About Gardner Denver
Gardner Denver, Inc., with 2009 revenues of approximately $1.8 billion, is a leading worldwide manufacturer of highly engineered products, including compressors, liquid ring pumps and blowers for various industrial, medical, environmental, transportation and process applications, pumps used in the petroleum and industrial market segments and other fluid transfer equipment, such as loading arms and dry break couplers, serving chemical, petroleum and food industries. Gardner Denver’s news releases are available by visiting the Investors section on the Company’s website (www.GardnerDenver.com).
Cautionary Statement Regarding Forward-Looking Statements
All of the statements in this release, other than historical facts, are forward-looking statements made in reliance upon the safe harbor of the Private Securities Litigation Reform Act of 1995, including, without limitation, the statements made concerning the Company’s intent to pay an annual cash dividend and the Company’s financial ability and sources to fund the dividend program. As a general matter, forward-looking statements are those focused upon anticipated events or trends, expectations, and beliefs relating to matters that are not historical in nature. Such forward-looking statements are subject to uncertainties and factors relating to the Company’s operations and business environment, all of which are difficult to predict and many of which are beyond the control of the Company. The Board’s expectation that dividends will continue to be paid on a quarterly basis assumes that the Company’s financial condition will permit the payment under Delaware law; that its operations will continue to generate sufficient cash flow to warrant the payment of a dividend and that market conditions and applicable laws and regulations make payment of a dividend appropriate.
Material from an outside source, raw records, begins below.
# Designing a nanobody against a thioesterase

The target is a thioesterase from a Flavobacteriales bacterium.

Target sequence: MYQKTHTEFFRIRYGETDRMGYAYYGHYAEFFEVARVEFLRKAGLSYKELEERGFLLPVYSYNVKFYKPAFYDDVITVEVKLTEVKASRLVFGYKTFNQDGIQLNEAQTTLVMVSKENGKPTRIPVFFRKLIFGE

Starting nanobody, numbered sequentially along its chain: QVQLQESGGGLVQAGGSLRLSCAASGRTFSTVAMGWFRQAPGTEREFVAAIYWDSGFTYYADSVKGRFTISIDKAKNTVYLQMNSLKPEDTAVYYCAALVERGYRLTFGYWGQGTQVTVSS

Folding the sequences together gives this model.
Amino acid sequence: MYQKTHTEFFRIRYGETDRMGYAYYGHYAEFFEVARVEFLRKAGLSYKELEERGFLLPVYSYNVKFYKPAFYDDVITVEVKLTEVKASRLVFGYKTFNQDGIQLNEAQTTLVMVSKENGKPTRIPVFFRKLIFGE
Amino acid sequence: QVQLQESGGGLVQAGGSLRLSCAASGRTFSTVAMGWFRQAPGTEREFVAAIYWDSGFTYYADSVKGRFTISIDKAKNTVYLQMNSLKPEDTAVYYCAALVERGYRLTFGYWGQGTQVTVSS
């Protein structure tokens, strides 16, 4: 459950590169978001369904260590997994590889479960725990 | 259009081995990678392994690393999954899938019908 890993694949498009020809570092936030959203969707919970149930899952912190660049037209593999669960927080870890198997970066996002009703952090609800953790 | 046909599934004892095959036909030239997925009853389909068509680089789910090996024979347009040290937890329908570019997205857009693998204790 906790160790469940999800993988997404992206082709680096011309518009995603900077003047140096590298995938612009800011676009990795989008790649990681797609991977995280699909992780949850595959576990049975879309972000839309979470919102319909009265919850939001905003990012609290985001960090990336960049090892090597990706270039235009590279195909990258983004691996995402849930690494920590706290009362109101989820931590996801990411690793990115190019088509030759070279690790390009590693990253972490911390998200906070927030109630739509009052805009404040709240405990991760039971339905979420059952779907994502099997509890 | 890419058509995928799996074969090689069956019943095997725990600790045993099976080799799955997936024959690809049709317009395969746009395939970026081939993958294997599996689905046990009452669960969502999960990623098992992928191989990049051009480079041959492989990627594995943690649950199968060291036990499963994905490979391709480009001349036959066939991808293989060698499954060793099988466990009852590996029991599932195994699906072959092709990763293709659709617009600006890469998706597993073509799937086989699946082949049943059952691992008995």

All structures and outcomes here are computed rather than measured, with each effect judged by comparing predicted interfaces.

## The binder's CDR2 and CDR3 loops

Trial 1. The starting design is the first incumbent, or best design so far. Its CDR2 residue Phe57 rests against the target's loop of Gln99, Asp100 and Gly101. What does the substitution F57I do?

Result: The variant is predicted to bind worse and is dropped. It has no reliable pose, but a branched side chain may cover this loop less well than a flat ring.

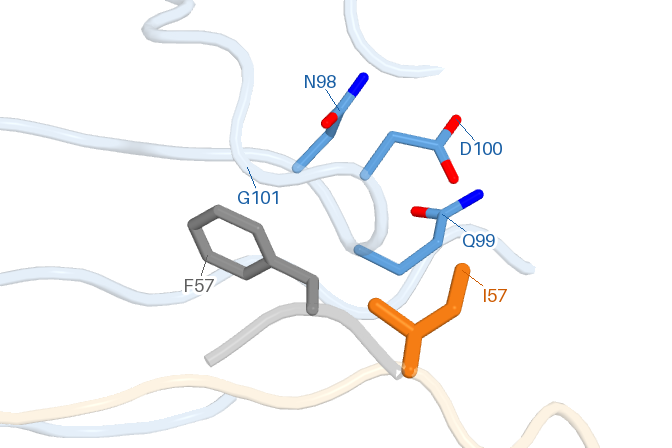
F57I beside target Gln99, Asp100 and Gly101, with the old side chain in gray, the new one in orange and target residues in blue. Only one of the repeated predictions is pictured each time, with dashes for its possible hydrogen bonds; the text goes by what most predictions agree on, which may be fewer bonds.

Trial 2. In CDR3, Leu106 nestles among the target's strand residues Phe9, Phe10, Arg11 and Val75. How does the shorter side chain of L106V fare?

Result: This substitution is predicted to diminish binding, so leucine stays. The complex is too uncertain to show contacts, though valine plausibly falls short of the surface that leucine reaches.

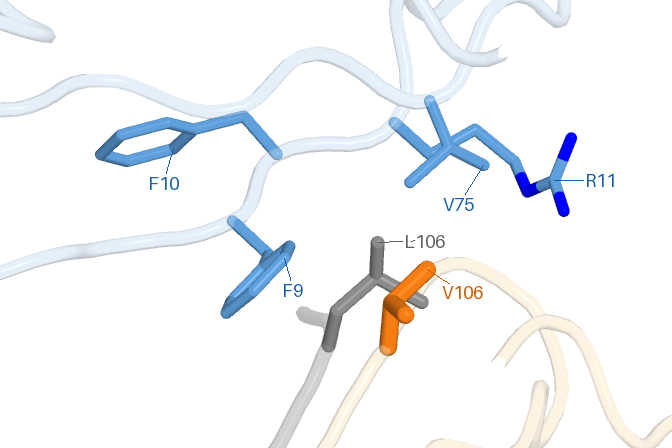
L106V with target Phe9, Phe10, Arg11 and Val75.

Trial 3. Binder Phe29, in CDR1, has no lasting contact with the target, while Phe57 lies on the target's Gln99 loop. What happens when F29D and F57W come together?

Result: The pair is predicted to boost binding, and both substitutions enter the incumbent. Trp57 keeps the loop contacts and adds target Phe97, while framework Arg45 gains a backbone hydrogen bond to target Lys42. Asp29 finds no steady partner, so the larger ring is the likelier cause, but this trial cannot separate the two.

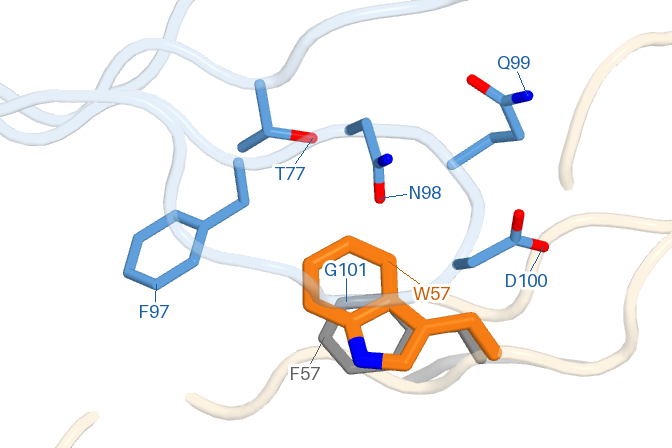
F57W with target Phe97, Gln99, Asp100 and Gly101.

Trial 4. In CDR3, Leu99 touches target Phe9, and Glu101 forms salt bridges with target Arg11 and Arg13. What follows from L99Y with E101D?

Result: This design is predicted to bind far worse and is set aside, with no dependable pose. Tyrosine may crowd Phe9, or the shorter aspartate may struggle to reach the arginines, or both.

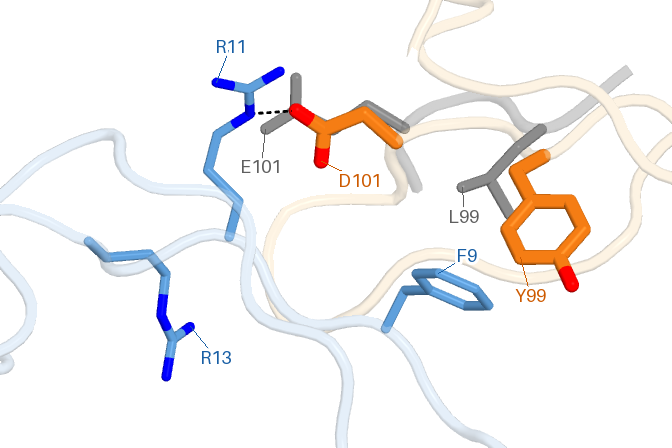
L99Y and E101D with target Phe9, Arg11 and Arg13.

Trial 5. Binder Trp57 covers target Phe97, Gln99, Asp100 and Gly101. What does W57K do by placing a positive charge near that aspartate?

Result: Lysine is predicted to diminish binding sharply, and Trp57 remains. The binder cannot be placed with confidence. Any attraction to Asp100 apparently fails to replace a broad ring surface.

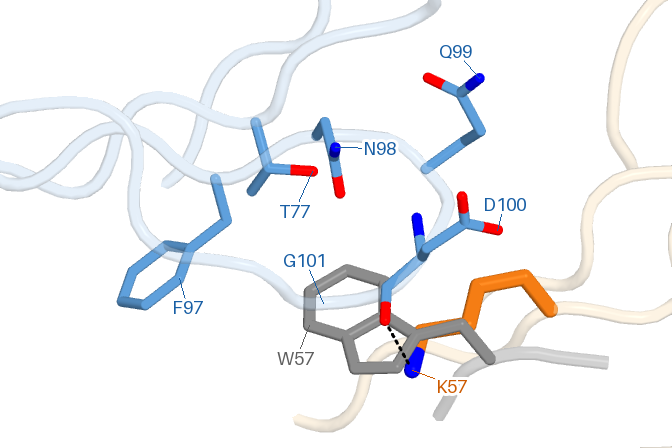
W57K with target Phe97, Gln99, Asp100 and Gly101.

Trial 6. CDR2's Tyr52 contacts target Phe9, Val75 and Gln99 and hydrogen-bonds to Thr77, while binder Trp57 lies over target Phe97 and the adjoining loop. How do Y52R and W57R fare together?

Any future dividend payments will depend upon the judgment of the Board, based upon the best interests of the Company, its stockholders and other constituents, and will be made only at the Board’s discretion. Further risks that could cause actual results to differ materially from those matters expressed in or implied by such forward-looking statements are set forth under “Risk Factors” in the Company’s Form 10-K for the fiscal year ended December 31, 2008 and the Company’s Form 10-Q for the quarter ended September 30, 2009. The Company does not undertake, and hereby disclaims, any duty to update these forward-looking statements, although its situation and circumstances may change in the future.